■ Aim of the exercise:
After reading each line of the entries, give the number of lines that contain "structures" and nothing else.

= = = =

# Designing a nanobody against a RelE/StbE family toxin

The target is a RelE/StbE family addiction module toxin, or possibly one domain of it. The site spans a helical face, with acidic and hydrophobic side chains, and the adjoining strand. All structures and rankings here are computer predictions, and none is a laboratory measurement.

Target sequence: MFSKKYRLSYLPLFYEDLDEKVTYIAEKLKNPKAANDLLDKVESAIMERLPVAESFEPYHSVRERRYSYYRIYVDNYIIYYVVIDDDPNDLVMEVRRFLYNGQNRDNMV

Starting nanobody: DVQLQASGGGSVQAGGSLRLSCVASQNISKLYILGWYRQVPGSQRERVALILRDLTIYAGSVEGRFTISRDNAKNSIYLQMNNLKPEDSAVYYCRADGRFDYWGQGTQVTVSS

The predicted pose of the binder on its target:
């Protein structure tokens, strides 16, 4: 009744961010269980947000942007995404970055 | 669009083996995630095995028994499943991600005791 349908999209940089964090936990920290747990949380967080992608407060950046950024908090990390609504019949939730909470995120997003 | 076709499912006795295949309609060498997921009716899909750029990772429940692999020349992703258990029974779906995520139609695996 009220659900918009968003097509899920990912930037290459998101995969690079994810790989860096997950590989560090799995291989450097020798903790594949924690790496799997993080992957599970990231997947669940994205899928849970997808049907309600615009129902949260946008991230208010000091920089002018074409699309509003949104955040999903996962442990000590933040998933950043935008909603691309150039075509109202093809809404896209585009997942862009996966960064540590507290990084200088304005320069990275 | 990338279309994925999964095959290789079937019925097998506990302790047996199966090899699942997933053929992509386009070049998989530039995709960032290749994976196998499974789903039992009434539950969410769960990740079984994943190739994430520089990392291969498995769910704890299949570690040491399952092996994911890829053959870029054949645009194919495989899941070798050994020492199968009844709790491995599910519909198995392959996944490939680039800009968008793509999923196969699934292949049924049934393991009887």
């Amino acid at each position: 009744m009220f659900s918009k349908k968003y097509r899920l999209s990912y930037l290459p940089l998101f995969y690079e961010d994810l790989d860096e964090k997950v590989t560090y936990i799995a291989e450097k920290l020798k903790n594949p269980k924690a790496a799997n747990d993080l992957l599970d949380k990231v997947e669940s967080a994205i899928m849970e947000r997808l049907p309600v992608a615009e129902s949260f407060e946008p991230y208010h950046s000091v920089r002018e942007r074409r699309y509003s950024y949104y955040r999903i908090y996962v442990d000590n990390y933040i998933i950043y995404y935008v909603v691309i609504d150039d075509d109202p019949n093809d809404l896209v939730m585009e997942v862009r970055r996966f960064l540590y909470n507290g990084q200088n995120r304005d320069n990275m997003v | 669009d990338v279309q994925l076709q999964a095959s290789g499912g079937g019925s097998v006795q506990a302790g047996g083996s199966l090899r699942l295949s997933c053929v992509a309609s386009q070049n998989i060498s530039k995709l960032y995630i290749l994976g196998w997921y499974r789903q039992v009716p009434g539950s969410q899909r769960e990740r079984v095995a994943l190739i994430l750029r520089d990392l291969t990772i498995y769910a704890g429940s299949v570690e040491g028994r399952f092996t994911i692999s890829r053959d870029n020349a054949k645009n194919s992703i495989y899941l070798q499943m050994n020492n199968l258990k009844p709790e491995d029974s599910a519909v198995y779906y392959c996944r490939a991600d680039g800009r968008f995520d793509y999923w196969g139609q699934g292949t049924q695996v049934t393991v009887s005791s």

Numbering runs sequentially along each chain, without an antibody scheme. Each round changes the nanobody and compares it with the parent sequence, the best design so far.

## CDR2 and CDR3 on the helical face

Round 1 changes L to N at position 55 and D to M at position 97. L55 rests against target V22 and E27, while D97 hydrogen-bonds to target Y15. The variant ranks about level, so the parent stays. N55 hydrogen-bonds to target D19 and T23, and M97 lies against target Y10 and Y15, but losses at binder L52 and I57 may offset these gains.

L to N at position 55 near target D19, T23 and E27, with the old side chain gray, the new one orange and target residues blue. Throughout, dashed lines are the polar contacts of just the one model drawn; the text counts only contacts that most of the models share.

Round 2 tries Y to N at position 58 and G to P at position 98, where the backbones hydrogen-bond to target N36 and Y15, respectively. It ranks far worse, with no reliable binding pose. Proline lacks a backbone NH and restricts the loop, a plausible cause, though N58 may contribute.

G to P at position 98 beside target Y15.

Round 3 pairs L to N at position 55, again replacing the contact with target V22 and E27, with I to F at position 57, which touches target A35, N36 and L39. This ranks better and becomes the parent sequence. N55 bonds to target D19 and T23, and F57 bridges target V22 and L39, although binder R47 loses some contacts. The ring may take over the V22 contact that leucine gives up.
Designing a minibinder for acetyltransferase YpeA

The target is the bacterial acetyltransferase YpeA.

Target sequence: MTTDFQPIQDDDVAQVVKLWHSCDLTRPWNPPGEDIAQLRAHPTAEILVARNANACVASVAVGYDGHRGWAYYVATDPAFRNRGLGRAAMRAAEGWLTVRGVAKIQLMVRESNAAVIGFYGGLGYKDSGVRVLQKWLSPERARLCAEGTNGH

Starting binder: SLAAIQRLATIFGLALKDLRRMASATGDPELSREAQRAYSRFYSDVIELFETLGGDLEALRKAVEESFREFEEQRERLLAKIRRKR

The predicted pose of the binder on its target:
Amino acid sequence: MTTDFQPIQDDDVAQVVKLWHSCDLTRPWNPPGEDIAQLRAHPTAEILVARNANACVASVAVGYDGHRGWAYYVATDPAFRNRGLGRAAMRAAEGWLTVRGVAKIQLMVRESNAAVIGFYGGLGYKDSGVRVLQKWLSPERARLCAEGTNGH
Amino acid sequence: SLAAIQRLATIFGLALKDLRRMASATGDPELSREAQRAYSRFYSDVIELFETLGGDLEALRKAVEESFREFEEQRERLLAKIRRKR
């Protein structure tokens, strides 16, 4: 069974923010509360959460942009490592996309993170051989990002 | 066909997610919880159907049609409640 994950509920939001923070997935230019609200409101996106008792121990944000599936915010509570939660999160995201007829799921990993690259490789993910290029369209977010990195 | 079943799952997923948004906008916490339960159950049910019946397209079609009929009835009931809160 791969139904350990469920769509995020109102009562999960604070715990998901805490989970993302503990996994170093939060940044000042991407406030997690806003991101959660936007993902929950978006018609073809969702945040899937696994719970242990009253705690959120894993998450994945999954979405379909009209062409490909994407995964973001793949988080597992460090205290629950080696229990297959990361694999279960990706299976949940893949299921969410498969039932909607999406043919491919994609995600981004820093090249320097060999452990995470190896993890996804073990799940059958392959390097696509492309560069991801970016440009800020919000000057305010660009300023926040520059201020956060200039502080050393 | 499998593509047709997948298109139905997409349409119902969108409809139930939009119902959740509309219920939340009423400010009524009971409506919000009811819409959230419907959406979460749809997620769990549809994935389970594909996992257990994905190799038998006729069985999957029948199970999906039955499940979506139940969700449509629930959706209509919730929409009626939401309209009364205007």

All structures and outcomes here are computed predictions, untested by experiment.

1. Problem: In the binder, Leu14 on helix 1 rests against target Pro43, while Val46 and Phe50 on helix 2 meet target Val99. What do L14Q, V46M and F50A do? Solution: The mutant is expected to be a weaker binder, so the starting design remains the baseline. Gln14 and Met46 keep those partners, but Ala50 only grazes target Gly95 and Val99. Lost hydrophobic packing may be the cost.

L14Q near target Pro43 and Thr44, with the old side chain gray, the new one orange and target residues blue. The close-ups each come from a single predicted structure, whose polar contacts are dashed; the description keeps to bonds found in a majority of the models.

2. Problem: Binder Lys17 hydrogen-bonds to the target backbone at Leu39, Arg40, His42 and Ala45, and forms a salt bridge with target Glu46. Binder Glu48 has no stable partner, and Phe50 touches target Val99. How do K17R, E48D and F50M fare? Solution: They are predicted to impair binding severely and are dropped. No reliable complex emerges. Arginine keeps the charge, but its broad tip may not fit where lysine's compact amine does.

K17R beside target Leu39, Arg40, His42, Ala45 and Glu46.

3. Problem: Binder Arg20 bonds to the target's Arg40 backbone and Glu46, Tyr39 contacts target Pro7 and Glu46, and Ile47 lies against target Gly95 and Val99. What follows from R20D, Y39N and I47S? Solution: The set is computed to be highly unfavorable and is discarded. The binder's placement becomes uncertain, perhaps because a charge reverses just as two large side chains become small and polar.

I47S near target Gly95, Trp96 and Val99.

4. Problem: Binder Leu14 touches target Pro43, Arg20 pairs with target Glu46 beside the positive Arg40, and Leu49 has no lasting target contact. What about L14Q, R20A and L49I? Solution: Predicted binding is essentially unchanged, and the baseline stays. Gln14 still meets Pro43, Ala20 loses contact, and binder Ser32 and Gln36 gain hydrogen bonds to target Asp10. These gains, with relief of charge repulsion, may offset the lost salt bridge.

= = = =

■ Task answer:
2